TASK STATEMENT
Copy every line of the following data that includes the string "make".

INPUT DATA
• • • • •
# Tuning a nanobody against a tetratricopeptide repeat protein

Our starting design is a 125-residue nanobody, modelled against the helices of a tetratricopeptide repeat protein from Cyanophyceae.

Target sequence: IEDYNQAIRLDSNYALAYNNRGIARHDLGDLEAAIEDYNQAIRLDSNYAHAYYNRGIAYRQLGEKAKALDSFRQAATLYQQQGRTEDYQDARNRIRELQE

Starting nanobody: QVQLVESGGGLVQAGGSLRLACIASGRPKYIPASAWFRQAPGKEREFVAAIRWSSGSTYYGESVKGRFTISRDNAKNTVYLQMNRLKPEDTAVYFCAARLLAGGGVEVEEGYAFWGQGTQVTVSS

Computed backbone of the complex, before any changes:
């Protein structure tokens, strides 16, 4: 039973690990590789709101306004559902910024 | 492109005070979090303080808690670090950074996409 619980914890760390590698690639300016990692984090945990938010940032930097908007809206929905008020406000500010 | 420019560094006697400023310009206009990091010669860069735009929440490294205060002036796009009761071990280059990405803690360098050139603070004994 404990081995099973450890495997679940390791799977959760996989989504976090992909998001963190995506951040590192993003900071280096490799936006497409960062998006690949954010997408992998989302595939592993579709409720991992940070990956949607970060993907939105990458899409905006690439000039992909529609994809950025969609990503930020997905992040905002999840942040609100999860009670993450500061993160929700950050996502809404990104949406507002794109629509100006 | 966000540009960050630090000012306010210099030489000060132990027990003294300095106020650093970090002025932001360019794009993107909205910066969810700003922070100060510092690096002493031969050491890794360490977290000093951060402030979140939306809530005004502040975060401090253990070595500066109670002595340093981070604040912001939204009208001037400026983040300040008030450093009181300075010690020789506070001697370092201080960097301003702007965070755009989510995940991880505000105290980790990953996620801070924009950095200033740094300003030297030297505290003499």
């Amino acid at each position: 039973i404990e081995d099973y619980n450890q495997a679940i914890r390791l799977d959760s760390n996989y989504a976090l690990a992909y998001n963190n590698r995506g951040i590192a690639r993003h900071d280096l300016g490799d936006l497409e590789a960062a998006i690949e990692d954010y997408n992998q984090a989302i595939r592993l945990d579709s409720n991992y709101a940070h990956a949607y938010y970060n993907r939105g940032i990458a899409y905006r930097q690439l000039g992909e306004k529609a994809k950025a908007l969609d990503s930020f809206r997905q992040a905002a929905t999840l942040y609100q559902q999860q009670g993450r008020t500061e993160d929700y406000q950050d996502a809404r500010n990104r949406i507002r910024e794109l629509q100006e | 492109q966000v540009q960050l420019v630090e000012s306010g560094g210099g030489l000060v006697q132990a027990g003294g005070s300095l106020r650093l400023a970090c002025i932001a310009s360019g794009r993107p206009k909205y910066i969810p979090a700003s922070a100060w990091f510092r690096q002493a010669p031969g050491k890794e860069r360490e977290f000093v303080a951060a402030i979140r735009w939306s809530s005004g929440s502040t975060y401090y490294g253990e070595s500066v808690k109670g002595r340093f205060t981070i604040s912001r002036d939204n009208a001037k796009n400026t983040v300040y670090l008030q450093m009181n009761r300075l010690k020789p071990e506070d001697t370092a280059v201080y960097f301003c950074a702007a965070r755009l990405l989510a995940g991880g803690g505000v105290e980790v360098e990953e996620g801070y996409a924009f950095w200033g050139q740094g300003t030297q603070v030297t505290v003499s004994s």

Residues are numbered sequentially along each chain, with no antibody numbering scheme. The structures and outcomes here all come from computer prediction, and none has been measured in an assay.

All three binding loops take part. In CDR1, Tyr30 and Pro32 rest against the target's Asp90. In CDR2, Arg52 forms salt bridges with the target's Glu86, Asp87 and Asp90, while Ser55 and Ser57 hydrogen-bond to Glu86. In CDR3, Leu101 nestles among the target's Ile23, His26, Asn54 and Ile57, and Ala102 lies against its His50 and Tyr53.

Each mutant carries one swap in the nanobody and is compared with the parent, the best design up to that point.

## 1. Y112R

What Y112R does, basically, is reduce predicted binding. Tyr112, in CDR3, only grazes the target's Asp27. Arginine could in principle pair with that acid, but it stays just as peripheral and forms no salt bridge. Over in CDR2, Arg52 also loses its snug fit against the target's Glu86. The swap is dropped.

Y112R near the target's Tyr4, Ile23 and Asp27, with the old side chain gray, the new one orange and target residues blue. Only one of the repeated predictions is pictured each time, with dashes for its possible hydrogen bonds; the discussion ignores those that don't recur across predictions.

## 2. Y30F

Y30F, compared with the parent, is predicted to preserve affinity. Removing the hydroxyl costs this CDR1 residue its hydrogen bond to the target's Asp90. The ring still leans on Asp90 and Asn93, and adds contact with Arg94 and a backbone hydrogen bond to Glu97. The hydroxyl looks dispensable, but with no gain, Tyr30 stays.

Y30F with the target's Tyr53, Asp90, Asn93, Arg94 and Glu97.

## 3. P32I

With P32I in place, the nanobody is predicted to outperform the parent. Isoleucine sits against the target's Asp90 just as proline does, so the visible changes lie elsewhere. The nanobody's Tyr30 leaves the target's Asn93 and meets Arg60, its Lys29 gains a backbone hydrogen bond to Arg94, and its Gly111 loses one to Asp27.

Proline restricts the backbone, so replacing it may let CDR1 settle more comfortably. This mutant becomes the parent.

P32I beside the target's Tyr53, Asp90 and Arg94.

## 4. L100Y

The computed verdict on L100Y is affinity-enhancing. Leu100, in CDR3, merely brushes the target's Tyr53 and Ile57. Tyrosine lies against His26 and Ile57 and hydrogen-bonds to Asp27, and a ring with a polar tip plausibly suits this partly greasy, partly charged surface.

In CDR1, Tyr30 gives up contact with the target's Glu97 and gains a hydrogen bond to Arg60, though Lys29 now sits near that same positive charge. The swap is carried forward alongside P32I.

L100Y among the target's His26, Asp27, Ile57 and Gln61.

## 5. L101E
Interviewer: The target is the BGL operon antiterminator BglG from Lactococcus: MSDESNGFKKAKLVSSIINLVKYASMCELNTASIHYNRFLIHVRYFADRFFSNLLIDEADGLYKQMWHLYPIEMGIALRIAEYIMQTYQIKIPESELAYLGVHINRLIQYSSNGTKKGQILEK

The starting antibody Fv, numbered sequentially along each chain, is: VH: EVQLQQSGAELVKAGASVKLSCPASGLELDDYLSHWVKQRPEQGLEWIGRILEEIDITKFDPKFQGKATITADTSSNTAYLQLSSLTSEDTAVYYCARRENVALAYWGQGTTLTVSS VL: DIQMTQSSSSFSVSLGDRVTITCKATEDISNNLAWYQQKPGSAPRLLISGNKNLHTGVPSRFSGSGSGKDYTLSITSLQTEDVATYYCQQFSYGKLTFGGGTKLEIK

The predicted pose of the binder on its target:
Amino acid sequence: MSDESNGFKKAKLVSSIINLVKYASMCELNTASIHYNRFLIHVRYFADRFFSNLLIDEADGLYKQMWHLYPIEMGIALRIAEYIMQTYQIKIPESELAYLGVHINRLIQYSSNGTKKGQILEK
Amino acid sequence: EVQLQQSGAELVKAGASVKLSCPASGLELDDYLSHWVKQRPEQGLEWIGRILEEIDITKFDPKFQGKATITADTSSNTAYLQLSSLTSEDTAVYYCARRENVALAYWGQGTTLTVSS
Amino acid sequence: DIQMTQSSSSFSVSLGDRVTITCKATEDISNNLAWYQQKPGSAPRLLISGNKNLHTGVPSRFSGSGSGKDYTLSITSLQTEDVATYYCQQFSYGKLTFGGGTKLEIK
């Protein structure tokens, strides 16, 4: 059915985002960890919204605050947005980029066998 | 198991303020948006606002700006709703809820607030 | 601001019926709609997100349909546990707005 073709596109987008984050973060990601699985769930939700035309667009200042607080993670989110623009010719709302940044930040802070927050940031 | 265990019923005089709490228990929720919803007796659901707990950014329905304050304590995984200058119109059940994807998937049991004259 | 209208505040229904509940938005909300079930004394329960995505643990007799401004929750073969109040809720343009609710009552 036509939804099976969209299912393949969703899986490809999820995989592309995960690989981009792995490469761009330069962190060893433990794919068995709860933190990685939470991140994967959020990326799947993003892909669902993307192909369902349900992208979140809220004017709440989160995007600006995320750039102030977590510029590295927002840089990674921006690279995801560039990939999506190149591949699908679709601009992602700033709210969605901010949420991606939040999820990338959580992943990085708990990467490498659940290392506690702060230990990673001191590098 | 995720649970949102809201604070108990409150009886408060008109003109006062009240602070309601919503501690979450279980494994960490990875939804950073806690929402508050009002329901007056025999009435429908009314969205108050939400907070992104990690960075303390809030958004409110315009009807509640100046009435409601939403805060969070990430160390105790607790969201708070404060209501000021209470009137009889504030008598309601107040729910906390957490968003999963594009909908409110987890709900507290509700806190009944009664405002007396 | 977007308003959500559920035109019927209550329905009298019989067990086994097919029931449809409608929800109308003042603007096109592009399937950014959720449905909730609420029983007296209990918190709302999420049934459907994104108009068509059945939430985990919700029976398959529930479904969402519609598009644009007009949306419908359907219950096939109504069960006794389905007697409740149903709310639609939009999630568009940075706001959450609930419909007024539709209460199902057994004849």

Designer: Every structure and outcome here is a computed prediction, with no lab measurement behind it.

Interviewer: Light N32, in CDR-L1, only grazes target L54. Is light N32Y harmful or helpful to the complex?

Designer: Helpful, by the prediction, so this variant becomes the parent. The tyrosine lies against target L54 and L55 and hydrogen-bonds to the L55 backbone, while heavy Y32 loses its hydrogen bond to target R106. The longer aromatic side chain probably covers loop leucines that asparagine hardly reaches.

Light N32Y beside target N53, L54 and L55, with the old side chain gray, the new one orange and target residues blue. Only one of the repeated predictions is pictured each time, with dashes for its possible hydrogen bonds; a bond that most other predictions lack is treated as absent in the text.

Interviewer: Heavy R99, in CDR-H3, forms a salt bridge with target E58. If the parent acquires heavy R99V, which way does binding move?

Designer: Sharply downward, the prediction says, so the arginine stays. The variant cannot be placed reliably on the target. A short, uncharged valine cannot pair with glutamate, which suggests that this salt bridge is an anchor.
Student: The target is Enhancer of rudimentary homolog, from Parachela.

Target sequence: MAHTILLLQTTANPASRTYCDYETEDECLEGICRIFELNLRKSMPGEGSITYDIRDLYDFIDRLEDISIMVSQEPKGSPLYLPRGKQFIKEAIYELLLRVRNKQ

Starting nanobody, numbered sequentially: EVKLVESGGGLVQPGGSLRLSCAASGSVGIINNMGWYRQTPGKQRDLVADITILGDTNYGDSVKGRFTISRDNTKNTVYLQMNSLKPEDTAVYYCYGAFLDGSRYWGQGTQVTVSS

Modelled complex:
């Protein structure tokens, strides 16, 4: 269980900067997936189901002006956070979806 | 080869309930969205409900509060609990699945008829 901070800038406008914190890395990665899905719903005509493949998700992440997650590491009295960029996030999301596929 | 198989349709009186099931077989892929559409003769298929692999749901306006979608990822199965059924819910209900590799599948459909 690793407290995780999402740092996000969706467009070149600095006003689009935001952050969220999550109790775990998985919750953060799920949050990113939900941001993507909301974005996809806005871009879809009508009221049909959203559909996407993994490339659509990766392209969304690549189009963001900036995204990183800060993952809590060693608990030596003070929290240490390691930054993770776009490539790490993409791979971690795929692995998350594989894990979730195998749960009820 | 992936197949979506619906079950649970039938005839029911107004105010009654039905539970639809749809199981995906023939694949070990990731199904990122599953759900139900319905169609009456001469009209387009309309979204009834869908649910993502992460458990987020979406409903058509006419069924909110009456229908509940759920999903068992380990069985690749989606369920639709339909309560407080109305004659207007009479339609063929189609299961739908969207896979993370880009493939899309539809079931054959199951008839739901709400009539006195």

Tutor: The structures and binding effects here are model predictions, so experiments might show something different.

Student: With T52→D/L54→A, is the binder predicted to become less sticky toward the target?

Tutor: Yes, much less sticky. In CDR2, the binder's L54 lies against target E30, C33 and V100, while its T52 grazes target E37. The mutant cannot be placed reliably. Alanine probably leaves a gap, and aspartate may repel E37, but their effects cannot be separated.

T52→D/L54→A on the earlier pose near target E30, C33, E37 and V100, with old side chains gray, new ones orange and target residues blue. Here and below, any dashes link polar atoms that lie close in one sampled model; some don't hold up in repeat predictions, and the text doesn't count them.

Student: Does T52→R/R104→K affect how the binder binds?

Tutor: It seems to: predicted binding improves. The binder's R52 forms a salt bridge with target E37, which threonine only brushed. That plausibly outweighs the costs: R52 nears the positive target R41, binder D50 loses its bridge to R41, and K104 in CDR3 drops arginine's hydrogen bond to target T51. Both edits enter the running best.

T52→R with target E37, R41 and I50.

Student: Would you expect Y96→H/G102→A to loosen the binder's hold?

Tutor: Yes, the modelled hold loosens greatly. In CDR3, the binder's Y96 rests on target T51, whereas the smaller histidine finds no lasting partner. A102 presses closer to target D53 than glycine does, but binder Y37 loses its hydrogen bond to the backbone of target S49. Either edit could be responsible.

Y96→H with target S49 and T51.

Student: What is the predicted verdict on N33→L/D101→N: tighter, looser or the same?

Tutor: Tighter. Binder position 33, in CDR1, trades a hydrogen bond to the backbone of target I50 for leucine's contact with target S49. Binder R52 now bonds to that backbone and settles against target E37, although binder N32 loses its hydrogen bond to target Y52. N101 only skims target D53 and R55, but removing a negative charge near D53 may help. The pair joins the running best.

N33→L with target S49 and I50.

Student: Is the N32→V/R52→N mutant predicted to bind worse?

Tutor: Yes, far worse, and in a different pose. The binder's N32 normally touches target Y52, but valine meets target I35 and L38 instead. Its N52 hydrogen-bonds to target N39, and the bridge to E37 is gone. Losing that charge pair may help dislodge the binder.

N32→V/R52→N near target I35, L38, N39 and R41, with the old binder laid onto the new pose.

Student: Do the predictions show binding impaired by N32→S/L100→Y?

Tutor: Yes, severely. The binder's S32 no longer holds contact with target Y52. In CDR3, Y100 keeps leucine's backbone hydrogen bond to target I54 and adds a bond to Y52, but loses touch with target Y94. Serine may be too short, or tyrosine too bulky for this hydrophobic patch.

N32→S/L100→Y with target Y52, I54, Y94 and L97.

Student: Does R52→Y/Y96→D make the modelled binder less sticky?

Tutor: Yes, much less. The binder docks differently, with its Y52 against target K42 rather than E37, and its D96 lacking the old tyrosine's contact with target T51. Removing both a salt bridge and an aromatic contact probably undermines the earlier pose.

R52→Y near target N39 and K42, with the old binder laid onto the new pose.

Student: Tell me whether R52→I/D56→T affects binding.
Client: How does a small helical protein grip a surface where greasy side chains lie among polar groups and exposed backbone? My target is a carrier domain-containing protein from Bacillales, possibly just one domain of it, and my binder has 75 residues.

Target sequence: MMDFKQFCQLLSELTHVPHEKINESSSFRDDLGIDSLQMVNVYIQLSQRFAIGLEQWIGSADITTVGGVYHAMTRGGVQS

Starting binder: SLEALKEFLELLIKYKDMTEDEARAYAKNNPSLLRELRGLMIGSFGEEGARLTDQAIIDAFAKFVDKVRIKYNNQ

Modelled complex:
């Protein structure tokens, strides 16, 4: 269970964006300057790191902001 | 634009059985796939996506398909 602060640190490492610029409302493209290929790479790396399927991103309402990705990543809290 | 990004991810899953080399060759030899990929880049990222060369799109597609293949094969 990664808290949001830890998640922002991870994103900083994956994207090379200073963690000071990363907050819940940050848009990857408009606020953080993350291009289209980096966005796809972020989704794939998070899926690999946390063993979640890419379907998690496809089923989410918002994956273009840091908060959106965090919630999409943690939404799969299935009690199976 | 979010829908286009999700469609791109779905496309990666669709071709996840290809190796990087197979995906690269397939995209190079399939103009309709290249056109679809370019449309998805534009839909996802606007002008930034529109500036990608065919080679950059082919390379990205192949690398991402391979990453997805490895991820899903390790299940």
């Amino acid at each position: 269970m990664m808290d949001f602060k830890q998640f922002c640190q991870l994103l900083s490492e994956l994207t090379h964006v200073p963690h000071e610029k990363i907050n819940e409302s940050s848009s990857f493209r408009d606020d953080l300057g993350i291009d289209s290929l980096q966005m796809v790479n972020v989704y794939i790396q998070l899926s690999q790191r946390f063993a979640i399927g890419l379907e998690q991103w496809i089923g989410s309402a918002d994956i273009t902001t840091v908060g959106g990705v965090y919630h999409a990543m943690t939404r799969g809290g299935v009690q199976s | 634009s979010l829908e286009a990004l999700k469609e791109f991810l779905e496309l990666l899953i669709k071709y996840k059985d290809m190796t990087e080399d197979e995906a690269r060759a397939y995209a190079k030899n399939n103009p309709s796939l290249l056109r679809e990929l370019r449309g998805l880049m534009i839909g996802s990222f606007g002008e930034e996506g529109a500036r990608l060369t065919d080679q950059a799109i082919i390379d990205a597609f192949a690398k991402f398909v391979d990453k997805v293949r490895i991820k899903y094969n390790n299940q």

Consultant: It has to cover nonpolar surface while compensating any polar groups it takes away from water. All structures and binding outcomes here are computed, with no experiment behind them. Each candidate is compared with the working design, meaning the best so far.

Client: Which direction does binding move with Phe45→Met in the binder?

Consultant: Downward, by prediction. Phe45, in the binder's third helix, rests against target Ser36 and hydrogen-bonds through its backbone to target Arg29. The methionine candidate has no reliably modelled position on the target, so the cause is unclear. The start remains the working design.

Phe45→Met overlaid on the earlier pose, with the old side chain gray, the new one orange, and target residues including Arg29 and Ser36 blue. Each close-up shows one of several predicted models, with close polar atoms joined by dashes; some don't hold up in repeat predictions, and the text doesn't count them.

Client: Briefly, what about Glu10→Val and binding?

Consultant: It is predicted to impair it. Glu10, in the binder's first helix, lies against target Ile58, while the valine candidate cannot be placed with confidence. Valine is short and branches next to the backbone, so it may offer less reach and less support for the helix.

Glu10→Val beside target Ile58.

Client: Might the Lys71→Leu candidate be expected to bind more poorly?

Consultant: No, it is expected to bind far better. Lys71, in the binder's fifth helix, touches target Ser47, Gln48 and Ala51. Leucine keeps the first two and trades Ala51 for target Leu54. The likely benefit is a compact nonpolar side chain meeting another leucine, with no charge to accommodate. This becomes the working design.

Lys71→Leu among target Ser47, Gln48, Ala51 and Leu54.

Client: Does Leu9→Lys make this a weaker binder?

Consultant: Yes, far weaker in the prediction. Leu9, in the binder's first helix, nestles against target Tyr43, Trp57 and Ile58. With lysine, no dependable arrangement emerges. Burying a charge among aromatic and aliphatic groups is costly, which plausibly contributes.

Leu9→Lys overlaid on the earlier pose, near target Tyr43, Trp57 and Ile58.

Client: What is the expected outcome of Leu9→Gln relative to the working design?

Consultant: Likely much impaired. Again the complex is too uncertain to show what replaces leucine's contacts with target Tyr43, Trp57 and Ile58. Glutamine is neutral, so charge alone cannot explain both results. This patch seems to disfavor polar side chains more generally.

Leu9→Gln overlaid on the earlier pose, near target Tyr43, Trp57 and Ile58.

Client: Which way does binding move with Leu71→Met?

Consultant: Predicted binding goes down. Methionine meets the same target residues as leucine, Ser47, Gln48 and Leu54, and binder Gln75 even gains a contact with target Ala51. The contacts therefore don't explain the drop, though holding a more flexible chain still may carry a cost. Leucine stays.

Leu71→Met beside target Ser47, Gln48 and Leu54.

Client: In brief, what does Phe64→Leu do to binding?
• • • • •
PROBLEM SOLUTION
Student: Does R52→Y/Y96→D make the modelled binder less sticky?
Client: Does Leu9→Lys make this a weaker binder?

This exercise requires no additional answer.